I was previously hesitant to push the volume much past 12 o’clock for fear of distorting the sound. There was no distortion whatsoever, just clean, beautiful, powerful sound.

Lesson learned!
128x128rvpiano
Pauly, thanks for that, explains much in the global sense. And then on the micro front, I find individual recordings or cuts, even on same album/cd (recording levels variable within that single album/cdn) require individual volume settings, something not too loud or soft, somewhere that's just right. On top of that, genre of music demands different volumes, electronic dance music for instance loud, folk not so much. Yeah, the volume control is so damn important, rather than being fearful of it I'm in awe of it.
@sns

You touch on a very interesting topic. Any complex (multiple frequency) sound, whether it be conversation, music or birds chirping outside; a change the decibel level results in a change of content of the sound we hear. In short a song at 81db is not the same song at 90db. Our brains do a good job at hiding that from us, for very good reason.

You altering the volume for different songs means you are, perhaps only subconsciously, aware of a change in content as you change volume and actually “tuning” the content of the material to what sounds best to you.

I’m grossly oversimplifying, but we do more than alter the volume level when we change volume. From the perspective of human hearing, we also change the content of what we hear.

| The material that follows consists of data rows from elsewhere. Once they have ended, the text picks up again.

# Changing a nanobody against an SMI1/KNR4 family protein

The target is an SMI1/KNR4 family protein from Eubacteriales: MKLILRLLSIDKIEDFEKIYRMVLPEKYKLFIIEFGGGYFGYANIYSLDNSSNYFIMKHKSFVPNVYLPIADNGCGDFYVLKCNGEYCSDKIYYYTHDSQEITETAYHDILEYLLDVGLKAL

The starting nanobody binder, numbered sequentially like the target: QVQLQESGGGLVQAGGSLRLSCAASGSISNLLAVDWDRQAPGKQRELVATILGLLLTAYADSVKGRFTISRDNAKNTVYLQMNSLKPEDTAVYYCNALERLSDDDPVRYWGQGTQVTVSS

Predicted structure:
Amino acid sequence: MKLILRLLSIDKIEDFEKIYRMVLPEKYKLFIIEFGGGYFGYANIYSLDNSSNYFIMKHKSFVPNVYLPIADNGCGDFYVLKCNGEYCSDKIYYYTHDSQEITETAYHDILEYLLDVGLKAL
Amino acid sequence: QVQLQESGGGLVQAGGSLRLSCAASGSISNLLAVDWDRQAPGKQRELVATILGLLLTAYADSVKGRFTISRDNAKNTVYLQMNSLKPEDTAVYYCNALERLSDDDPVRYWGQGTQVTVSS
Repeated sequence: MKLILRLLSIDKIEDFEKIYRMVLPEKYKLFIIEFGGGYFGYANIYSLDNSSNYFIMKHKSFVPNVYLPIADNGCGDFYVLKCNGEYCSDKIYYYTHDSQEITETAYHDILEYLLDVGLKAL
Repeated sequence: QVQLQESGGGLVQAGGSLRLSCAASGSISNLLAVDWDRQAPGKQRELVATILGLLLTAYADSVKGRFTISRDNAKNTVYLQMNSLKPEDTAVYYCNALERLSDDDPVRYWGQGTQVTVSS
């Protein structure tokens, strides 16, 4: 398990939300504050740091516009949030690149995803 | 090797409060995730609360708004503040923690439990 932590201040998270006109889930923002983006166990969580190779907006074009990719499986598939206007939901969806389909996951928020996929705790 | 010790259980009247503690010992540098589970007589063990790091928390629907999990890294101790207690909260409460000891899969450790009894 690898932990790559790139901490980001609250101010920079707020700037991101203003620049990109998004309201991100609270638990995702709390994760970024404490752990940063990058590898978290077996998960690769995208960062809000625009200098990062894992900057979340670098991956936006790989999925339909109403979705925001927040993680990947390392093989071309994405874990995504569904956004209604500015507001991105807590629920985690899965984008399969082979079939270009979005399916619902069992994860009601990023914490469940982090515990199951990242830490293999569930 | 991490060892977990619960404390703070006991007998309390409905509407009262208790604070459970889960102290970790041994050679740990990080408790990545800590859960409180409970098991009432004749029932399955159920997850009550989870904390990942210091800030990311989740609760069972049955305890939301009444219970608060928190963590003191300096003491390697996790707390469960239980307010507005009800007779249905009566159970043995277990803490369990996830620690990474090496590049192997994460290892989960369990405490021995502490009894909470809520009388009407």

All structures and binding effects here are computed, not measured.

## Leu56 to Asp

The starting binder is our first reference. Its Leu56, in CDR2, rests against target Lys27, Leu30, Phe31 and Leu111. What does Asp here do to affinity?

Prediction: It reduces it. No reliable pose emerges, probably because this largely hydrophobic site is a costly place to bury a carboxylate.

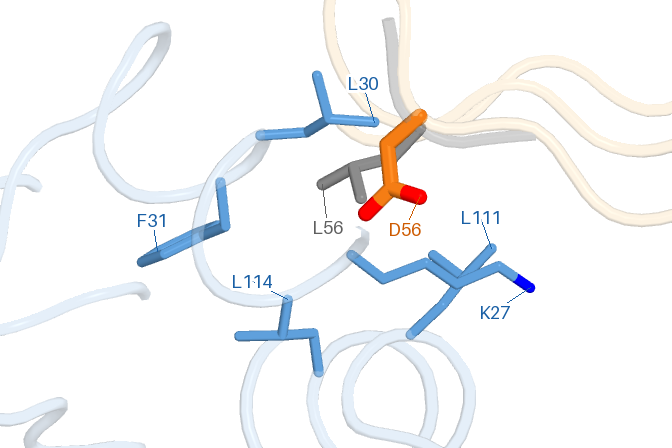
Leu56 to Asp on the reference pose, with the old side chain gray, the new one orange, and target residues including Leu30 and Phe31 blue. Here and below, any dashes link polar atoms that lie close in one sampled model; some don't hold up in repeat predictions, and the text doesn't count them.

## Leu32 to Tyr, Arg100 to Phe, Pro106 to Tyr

To your point, yes volume control is a real biggie.
AS we age, we lose higher, then middle frequencies.  Playing louder allows us to blend them better.  I often turn up the volume until just before the clipping indicators come on, then lower it about a notch.  Seriously 12-1:00.  I rarely go past 10, and my amp and preamps are matched sets.
Years ago when I was young & had a huge 2-channel system in the LR, I did very little low-volume listening. It was all medium volume on up. That was then...

Now with the constrained space desktop system in my home office, things are very different. I listen to low volume music ~60-70 hrs/week. I've been extremely lucky to find some components that play very well at low volumes. True, without a loudness contour switch the deep bass is harder to hear--but with a good sub and speakers that have robust mid- and lower-bass capability, enough bass comes through.

I've owned equipment that for one reason or other only sounded good at higher volumes. That was a dispiriting, futile feeling..."chasing" volume is proof that you need better equipment IMO.
As has been mentioned above, if the mixing and mastering engineers had good ears, the recording will sound most balanced at the level they used in the studio. Usually pretty damn loud.